Quid de la souscription des polices et de la gestion des sinistres ?
Chaque membre assureur ayant un besoin de couverture nucléaire (de la petite police source à la couverture RC d’une grande centrale) demande le support d’Assuratome. Au sein du pool, Axa XL est actuellement le principal fronteur à opérer sur la RC nucléaire 100% réassurée par Assuratome, grâce à notre expertise (connaissance de ce type risque, capacité de gestion de crise à grande échelle, plateforme de gestion de sinistres, etc) en la matière.
Pour autant, les équipes d’Assuratome ont, elles aussi, une solide expertise technique et commerciale qui permet si besoin de soutenir la cédante, d’une part sur les polices et les programmes qu’elle souhaite mettre en place et d’autre part sur la gestion des sinistres. Autour d’Henri Gurs, son directeur général, les souscripteurs et juristes d’Assuratome sont pour la plupart de grands sachants issus de la filière sous-marine, avec une très forte expertise et une grande proximité avec l’ASN.
Quel est aujourd’hui le niveau d’échange entre pools à travers le monde ?
Même sur ce type de données extrêmement sensibles, la communauté arrive à générer du "knowledge" autour du risque nucléaire, à anticiper de nouveaux risques et à aboutir à des accords de bonnes pratiques. C’est notamment le retour d’expérience de Fukushima qui a permis de reconfigurer le calibrage de la convention de Paris au regard des préjudices.

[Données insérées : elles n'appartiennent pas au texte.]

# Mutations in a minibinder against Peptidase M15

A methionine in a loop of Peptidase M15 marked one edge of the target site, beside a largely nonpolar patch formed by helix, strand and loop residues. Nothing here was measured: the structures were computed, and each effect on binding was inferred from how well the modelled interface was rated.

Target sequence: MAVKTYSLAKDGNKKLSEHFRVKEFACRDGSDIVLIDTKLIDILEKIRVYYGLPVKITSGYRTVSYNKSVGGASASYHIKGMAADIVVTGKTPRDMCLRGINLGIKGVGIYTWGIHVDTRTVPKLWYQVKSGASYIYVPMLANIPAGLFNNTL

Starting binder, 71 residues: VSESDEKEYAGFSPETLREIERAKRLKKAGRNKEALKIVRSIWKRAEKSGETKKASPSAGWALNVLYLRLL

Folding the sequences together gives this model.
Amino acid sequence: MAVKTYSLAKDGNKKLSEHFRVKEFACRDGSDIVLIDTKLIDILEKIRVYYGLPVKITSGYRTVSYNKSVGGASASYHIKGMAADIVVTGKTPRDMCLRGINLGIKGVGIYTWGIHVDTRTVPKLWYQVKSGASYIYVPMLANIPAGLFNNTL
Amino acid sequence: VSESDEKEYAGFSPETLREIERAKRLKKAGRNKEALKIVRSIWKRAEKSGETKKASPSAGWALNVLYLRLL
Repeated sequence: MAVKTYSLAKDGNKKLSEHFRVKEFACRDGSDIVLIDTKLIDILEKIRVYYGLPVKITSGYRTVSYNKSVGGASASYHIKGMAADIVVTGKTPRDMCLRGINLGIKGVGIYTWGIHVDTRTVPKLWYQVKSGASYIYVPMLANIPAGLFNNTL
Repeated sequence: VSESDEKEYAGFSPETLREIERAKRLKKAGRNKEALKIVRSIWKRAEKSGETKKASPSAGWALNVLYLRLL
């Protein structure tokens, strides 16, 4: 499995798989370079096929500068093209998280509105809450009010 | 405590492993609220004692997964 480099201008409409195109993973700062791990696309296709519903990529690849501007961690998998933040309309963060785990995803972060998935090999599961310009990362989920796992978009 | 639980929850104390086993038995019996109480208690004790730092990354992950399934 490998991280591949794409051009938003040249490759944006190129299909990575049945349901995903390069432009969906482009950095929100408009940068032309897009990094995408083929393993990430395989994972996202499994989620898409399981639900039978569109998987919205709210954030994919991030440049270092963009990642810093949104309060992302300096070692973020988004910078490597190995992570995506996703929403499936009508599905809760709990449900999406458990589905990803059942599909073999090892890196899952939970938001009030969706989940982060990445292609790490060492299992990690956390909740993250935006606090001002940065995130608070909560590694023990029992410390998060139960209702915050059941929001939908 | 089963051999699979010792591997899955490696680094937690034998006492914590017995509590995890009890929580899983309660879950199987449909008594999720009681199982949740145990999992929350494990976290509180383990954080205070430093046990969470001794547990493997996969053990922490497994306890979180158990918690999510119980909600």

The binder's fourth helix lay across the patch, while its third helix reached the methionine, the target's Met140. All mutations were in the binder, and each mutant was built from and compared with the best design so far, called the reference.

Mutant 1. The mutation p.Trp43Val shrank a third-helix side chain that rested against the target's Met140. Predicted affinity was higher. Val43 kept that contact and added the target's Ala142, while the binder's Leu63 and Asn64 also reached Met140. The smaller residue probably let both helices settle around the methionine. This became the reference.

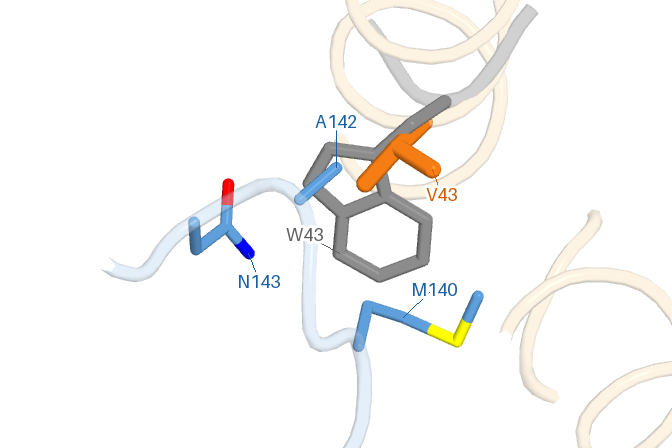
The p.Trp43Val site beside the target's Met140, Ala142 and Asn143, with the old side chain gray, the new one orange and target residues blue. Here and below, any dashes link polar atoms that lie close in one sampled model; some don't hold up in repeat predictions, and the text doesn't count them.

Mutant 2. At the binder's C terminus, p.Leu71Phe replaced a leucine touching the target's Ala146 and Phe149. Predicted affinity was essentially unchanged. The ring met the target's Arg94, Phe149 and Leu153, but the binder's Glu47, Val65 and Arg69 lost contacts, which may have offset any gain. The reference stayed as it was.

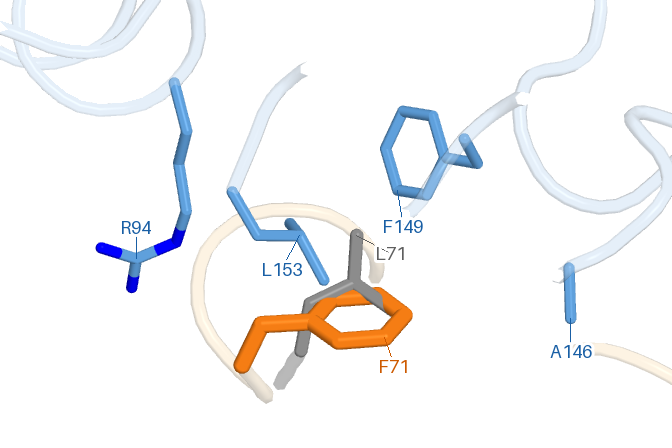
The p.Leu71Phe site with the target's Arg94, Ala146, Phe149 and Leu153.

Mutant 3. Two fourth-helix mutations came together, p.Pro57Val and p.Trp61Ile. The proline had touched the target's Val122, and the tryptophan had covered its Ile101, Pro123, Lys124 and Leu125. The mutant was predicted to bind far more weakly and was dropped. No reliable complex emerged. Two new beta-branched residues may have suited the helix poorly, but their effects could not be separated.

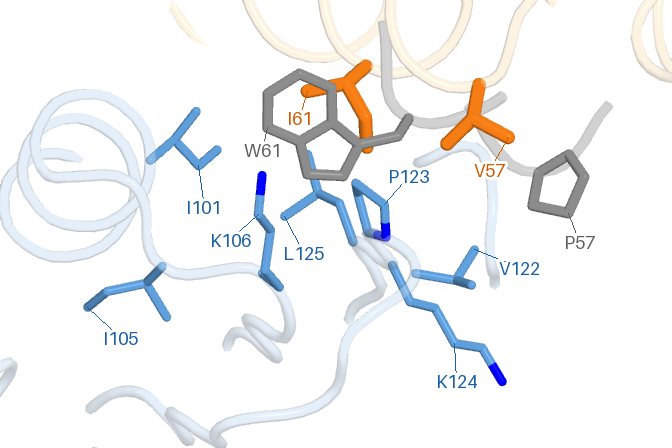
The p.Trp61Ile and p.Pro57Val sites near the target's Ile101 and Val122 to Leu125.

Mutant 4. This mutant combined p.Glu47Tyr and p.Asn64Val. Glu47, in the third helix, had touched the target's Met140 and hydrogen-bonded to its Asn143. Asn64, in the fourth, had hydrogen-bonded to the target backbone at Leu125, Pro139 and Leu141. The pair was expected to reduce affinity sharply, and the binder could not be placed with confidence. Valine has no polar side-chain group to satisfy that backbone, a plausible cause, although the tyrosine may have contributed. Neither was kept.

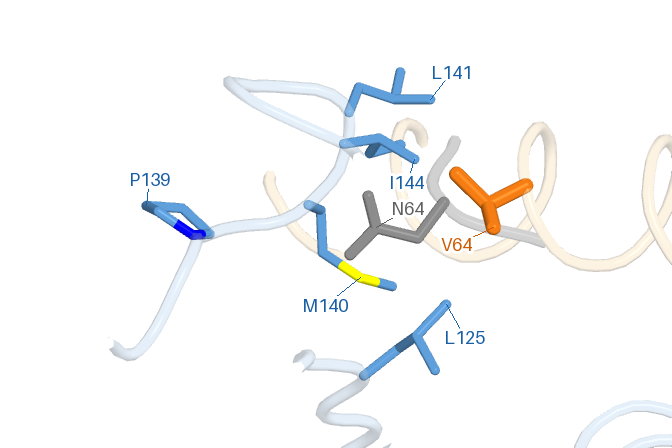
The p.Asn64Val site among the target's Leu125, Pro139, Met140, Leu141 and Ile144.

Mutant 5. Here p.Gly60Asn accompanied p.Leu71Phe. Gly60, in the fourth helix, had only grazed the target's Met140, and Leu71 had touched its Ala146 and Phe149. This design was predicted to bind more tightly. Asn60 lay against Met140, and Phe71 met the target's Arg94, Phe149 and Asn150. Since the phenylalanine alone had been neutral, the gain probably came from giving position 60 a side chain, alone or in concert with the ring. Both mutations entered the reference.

Certains pools sont très différents, avec des structures qui n’achètent que de la réassurance sans prendre de parts. Assuratome est par exemple le plus gros pool d’Europe continental (qui fait la part belle à la co-réassurance), devant le Nuklearpool suisse. On trouve encore d’autres formes de groupements, notamment au Royaume-Uni où le Nuclear Risk Insurers (NRI) est un agent souscripteur et c’est encore différent aux États-Unis.
Quels sont aujourd’hui les objectifs de développement d’Assuratome ? Le pool a-t-il vocation à grossir davantage ?
L’objectif d’un pool comme Assuratome est d’accompagner la transition énergétique du pays et garantir que les installations fonctionnent. Aujourd’hui, s’il n’y a pas de pool pour faire face à une exposition de RC à plus de 700M d’euros, les centrales ne tourneraient pas. Ensuite, quand l’État français ambitionne de développer des EPR avancés et des petits réacteurs SMR, nous devons nous préparer à de nouveaux profils de risques des actifs assurables. Il en va de même avec la question de la prolongation de la durée de vie de certaines centrales.
Ce plan est stimulant pour Assuratome qui va devoir également regarder de près un autre sujet corollaire sur la filière nucléaire. En effet, chaque sous-traitant, prestataire ou entité qui va vouloir contribuer à cet écosystème cherche dès aujourd’hui à staffer ses équipes rapidement et ce mouvement va lui aussi alimenter le risque RC nucléaire.